### Task requirements
Pick the lines holding the string "MTSYFDDQVRKTIGRQIRNLRIELGLSQEELAFRVGIDRTYIGRIERGIANPKASLIYRMAYELKVEPAEIYVPIDEKPD" out of the records and copy them.

### Data supplied
=== Begin Enclosure ===

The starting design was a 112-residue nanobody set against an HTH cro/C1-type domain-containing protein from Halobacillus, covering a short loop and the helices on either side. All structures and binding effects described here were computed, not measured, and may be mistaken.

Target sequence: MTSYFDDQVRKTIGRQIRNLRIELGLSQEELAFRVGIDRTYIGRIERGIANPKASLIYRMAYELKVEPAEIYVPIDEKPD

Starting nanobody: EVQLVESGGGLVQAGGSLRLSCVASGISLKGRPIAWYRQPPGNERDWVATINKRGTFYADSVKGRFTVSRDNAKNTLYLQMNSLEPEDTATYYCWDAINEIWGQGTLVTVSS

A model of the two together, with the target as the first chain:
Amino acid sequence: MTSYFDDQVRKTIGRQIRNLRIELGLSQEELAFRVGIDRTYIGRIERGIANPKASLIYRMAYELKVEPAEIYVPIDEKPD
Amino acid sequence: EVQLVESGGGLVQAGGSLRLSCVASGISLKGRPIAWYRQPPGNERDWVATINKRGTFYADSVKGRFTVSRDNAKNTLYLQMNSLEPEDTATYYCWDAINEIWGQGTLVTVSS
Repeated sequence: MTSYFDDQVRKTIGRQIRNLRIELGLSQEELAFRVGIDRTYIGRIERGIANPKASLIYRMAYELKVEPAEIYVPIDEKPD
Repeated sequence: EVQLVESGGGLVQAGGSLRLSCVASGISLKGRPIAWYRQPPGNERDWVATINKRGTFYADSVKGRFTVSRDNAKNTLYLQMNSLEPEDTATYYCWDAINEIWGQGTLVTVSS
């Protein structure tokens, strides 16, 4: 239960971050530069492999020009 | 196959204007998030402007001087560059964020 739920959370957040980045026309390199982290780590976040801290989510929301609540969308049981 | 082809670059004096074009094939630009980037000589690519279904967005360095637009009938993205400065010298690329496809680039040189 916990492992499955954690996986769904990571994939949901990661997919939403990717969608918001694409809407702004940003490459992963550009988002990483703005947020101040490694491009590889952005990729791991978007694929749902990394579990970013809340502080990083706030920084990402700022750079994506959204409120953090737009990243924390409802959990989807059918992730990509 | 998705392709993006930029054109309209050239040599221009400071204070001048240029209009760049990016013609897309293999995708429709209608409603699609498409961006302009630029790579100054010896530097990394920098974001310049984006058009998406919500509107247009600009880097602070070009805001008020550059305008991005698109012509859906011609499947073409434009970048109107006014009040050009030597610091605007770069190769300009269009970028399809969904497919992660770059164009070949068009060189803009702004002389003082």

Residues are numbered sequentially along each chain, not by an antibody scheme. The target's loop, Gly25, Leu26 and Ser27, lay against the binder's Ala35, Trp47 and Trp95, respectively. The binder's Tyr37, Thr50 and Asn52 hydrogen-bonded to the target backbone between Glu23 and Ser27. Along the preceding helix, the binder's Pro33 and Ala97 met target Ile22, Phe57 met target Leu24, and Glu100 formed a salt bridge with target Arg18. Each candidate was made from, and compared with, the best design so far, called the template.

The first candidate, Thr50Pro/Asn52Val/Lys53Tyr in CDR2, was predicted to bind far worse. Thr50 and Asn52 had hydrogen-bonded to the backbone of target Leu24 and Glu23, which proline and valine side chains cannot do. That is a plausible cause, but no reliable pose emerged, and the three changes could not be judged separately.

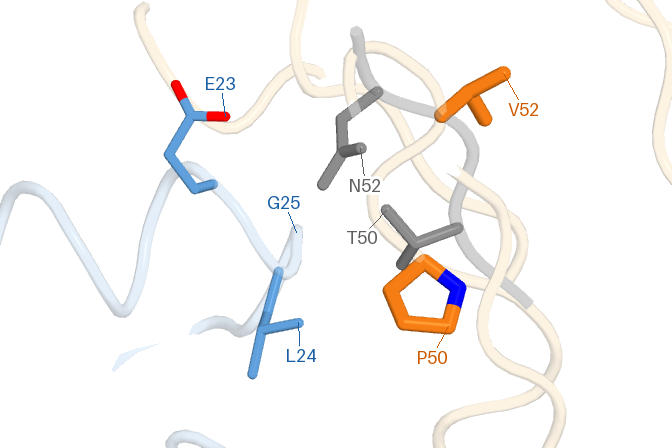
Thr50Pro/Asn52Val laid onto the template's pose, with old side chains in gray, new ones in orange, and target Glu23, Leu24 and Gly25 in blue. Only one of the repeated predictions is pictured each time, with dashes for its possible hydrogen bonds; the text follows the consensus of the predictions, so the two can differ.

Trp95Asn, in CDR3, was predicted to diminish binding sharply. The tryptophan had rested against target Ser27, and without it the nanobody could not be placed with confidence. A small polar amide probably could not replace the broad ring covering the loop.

=== End Enclosure ===

### Your solution
Target sequence: MTSYFDDQVRKTIGRQIRNLRIELGLSQEELAFRVGIDRTYIGRIERGIANPKASLIYRMAYELKVEPAEIYVPIDEKPD
Amino acid sequence: MTSYFDDQVRKTIGRQIRNLRIELGLSQEELAFRVGIDRTYIGRIERGIANPKASLIYRMAYELKVEPAEIYVPIDEKPD
Repeated sequence: MTSYFDDQVRKTIGRQIRNLRIELGLSQEELAFRVGIDRTYIGRIERGIANPKASLIYRMAYELKVEPAEIYVPIDEKPD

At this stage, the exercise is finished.